Adeola is not, she is careful to note, arguing against the expansion of digital financial services in Nigeria. She is arguing for a different approach to that expansion — one that she summarises as building products around trust progression rather than feature completion.

“The question that product teams need to be asking is not: what features does this wallet need? It is: what does a user who does not yet trust digital finance need to experience, in what sequence, over what period of time, before they are ready to integrate this product into how they manage their money? That is a completely different design question. And it produces a completely different product.”

She describes a framework she has developed through direct observation of customer behaviour at branch level: a progressive trust model in which the product’s complexity and the depth of financial commitment it asks of the user are deliberately staged across multiple interactions, with each interaction designed to provide a positive outcome that incrementally rebuilds the trust that the formal financial system has, for many users, never fully established.

“Start with the smallest possible transaction. Make it work flawlessly. Confirm it in language the user recognises, not banking language, not app language, but the language they use to talk about money with the people they trust. Then do it again. Then add one small layer of complexity. Then do it again. The product should feel, for at least the first three or four interactions, less like a banking application and more like a very reliable person.”

“The product should feel, for at least the first three or four interactions, less like a banking application and more like a very reliable person.”

This is not, she acknowledges, a framework that is easily compatible with the growth metrics that dominate the current conversation. “Investors want to see user numbers. Boards want to see transaction volumes. Progressive trust architecture produces slower early numbers and much stronger long-term retention. The industry is currently optimising for the metric that makes the deck look good, and it will pay for that decision in attrition rates over the next two to three years.”

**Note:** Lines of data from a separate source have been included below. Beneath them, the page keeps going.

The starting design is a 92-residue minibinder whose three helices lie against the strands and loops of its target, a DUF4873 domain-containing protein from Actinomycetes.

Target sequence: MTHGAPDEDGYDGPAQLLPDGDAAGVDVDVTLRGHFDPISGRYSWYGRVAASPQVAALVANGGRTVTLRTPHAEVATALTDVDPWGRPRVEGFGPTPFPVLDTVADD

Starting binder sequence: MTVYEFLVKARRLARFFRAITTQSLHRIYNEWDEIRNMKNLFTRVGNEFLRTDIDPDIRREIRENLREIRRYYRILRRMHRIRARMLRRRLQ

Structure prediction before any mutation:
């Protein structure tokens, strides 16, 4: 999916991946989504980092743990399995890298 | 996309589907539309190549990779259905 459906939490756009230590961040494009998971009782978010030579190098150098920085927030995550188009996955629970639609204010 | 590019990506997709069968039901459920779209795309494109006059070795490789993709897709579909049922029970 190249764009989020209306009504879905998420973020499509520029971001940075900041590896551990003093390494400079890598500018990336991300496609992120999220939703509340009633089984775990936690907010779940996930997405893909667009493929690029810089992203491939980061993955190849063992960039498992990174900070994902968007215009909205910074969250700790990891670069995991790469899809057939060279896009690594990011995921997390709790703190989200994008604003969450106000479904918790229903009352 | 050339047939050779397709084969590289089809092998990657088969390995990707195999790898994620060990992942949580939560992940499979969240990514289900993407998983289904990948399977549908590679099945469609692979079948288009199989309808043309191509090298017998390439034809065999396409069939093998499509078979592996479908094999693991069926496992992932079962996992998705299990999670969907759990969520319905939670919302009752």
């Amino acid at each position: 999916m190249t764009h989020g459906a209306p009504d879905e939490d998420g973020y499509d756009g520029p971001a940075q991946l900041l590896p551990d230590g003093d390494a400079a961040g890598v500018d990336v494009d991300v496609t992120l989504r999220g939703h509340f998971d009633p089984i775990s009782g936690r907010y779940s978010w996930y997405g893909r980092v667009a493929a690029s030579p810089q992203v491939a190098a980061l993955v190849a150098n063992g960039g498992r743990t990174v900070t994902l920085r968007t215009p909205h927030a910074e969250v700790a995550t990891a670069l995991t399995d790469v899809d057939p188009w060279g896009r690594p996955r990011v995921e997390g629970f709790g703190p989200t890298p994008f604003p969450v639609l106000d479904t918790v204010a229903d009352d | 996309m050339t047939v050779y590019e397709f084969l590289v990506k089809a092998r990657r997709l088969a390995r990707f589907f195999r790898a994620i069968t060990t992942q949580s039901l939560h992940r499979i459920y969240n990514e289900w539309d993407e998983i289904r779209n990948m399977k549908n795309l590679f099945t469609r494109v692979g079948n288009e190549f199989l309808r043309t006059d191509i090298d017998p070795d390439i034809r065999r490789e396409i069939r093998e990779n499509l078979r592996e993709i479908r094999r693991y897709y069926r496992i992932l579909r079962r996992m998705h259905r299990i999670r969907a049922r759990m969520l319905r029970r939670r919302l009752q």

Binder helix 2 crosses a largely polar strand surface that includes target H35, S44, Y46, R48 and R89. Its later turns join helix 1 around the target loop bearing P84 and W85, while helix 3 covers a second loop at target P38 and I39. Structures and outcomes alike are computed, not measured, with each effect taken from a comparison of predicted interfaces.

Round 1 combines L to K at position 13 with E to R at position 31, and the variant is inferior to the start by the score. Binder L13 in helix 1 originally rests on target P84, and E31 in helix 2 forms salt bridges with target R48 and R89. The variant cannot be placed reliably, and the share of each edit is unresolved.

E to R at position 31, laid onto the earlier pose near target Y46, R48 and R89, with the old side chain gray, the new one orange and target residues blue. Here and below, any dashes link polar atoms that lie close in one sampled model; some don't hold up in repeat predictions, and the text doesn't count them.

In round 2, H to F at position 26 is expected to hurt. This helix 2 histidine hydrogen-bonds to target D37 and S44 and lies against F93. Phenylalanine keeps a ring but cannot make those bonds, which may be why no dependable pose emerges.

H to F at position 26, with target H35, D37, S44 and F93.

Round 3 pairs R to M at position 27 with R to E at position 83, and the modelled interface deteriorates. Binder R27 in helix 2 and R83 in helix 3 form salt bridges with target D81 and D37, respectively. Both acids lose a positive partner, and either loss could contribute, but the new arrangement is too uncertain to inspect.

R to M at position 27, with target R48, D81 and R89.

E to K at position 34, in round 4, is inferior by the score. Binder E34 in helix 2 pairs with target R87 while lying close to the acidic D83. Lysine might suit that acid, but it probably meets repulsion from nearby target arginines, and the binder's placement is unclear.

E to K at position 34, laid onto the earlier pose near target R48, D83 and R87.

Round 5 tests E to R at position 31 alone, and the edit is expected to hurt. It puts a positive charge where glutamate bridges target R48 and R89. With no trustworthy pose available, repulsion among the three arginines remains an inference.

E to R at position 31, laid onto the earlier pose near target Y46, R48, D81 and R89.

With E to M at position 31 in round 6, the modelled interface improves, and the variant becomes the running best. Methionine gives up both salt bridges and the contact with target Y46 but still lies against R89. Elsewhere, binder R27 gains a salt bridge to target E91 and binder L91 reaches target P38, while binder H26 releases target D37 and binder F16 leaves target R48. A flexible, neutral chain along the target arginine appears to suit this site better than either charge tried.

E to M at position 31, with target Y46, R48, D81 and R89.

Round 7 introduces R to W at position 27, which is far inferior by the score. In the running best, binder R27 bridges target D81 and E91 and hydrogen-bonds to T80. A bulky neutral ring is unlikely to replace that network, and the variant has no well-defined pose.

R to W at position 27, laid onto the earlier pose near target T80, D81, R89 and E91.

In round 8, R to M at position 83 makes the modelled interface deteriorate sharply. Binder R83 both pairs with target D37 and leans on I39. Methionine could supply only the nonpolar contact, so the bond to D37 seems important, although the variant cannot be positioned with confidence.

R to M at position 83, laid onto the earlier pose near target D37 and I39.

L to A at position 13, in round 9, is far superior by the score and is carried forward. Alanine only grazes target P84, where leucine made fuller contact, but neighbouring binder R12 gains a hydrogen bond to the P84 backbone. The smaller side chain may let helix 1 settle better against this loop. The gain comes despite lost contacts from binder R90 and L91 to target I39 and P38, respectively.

It is easy to dismiss warnings like Adeola’s as the scepticism of an insider who is, by professional proximity, closer to the problem than to the solution. But the evidence she cites is real, and the structural analysis she offers is coherent. More significantly, the people most positioned to confirm her diagnosis — the product teams at digital wallet providers who are looking at their own activation data, are not, at present, disputing it publicly.

If her prediction holds, the Nigerian fintech sector finds itself confronting a publicly visible activation crisis rather than a quietly managed one — the question the industry will have to answer is not how it happened, but why it chose not to listen when practitioners with direct knowledge of the problem were describing it clearly, and in advance.

The wallets have been launched. The question is whether the products inside them are ready for the users they were built to serve.